Sophiatown is the tenth track on Renaissance, and is scored for string quartet and percussion. The area of Sophiatown was a black area in Johannesburg under apartheid. People were forced out of their houses and terror soon struck. Although its largely negative connotations, Soweto’s Sophiatown is an uplifting song of celebration. Described by the quartet as:
“A celebration of the life as it bounces along at an upbeat tempo and stands as a wonderful example of what can be achieved by taking the best elements of different cultures and fusing them, rather than, as the song title is a reminder of, dividing.”

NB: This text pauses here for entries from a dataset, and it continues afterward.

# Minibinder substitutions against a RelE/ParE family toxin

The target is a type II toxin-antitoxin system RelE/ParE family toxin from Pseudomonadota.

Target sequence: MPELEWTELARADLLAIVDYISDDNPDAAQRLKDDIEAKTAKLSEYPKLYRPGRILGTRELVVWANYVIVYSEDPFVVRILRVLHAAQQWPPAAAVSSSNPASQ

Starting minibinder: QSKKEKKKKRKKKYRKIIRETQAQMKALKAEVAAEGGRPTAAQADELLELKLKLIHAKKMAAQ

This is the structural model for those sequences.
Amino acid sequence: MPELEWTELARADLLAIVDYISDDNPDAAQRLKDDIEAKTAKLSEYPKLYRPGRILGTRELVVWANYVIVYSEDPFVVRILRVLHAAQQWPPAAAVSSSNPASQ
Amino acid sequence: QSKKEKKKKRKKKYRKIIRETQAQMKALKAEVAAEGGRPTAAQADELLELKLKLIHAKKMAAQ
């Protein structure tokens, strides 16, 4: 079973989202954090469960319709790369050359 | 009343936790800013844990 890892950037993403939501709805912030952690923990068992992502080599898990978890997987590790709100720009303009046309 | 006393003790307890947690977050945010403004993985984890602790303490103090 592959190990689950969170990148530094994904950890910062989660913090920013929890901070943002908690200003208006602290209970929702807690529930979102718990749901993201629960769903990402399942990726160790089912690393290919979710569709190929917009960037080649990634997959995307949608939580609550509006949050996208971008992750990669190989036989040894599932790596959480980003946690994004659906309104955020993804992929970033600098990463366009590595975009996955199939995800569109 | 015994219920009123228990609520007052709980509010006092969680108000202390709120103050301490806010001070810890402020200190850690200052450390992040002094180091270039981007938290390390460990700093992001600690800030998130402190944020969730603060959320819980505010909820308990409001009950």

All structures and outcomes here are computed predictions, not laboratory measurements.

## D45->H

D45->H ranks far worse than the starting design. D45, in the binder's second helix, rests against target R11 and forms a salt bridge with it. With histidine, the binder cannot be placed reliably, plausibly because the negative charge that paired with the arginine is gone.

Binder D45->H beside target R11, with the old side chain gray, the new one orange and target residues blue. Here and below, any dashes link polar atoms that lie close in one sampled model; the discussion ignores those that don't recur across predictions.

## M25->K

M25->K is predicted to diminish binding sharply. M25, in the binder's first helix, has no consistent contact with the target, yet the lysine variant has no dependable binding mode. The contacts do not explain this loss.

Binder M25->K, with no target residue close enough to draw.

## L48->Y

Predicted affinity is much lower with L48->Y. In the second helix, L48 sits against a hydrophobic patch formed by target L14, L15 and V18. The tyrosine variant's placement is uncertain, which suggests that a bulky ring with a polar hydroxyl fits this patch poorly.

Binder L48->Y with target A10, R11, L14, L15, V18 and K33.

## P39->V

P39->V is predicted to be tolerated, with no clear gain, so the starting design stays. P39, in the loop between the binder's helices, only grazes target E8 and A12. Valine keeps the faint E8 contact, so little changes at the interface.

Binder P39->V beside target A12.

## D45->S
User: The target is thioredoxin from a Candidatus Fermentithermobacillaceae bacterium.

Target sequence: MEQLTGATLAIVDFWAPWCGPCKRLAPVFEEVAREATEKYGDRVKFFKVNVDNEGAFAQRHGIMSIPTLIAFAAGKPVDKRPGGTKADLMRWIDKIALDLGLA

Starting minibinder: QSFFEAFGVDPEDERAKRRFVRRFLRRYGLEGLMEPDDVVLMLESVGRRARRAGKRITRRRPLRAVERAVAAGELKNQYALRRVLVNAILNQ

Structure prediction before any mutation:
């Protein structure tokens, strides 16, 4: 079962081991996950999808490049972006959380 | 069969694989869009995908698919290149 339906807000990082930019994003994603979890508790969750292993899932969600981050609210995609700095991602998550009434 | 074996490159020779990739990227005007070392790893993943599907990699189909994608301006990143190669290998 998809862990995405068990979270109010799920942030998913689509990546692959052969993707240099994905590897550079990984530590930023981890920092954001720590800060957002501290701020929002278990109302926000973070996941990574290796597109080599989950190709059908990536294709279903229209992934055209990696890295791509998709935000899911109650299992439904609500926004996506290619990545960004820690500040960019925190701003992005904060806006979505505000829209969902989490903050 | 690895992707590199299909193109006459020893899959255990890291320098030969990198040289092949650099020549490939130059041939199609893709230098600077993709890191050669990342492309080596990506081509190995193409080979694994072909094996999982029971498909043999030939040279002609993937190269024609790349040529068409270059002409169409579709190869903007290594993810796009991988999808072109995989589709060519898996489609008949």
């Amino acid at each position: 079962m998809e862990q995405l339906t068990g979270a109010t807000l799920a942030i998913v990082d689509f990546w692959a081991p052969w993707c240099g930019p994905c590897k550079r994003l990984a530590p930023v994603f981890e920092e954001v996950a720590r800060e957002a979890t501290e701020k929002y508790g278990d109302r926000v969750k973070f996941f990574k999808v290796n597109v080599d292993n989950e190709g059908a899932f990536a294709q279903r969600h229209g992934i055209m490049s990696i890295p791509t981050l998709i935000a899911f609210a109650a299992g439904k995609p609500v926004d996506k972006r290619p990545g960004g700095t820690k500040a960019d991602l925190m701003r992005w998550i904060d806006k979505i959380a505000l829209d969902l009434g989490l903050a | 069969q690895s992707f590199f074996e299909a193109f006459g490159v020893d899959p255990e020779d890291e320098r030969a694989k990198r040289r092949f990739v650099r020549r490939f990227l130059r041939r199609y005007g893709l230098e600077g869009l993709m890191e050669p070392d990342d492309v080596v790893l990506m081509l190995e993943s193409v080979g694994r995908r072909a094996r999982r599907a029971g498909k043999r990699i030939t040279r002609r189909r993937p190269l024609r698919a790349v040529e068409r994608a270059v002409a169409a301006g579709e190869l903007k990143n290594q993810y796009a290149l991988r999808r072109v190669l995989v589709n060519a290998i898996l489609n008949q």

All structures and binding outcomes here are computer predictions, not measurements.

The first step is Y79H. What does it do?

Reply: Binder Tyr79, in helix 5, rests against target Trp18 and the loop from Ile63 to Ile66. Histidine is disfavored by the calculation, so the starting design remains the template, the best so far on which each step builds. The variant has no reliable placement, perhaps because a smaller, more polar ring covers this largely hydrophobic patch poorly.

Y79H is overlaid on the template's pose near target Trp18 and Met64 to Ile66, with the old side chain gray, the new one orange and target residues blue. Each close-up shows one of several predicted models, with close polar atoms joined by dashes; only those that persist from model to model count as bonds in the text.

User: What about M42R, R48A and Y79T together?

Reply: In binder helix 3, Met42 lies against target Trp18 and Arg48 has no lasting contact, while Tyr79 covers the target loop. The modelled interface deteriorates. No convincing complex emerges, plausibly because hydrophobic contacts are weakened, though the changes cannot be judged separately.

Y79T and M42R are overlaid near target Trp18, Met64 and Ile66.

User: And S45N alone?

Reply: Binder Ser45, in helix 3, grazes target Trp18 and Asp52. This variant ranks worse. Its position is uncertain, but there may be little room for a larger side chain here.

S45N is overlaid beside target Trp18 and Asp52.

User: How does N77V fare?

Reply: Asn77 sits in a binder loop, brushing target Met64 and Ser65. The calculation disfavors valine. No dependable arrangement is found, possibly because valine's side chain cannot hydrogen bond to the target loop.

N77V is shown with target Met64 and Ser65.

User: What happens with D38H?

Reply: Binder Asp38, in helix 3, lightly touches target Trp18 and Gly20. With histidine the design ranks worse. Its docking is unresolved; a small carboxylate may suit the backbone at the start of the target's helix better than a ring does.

The blend of the string quartet with the vast array of percussion instruments creates a friendly beat for the melody to bounce along. The cello keeps the bassline moving as the violins and viola play a catchy call and response feature. The simplicity of the piece adds to the sheer charm of Sophiatown.
The bouncy percussion, which includes triangle, bongos and shakers adds to the relaxed atmosphere of the piece. The cello switches between bowed and pizzicato to add textural difference through various sections of the piece. The melody is a constant throughout in some form, with the percussion also being a constant.
Only short in duration, Sophiatown ends with one final reprise of the catchy melody as the quartet unite for the resolving last note.
Full of joy and love, Sophiatown is a unique work that fuses unlikely instruments together to create a wholly accessible work. The work serves as a reminder of how important it is that different cultures fuse together, rather than divide.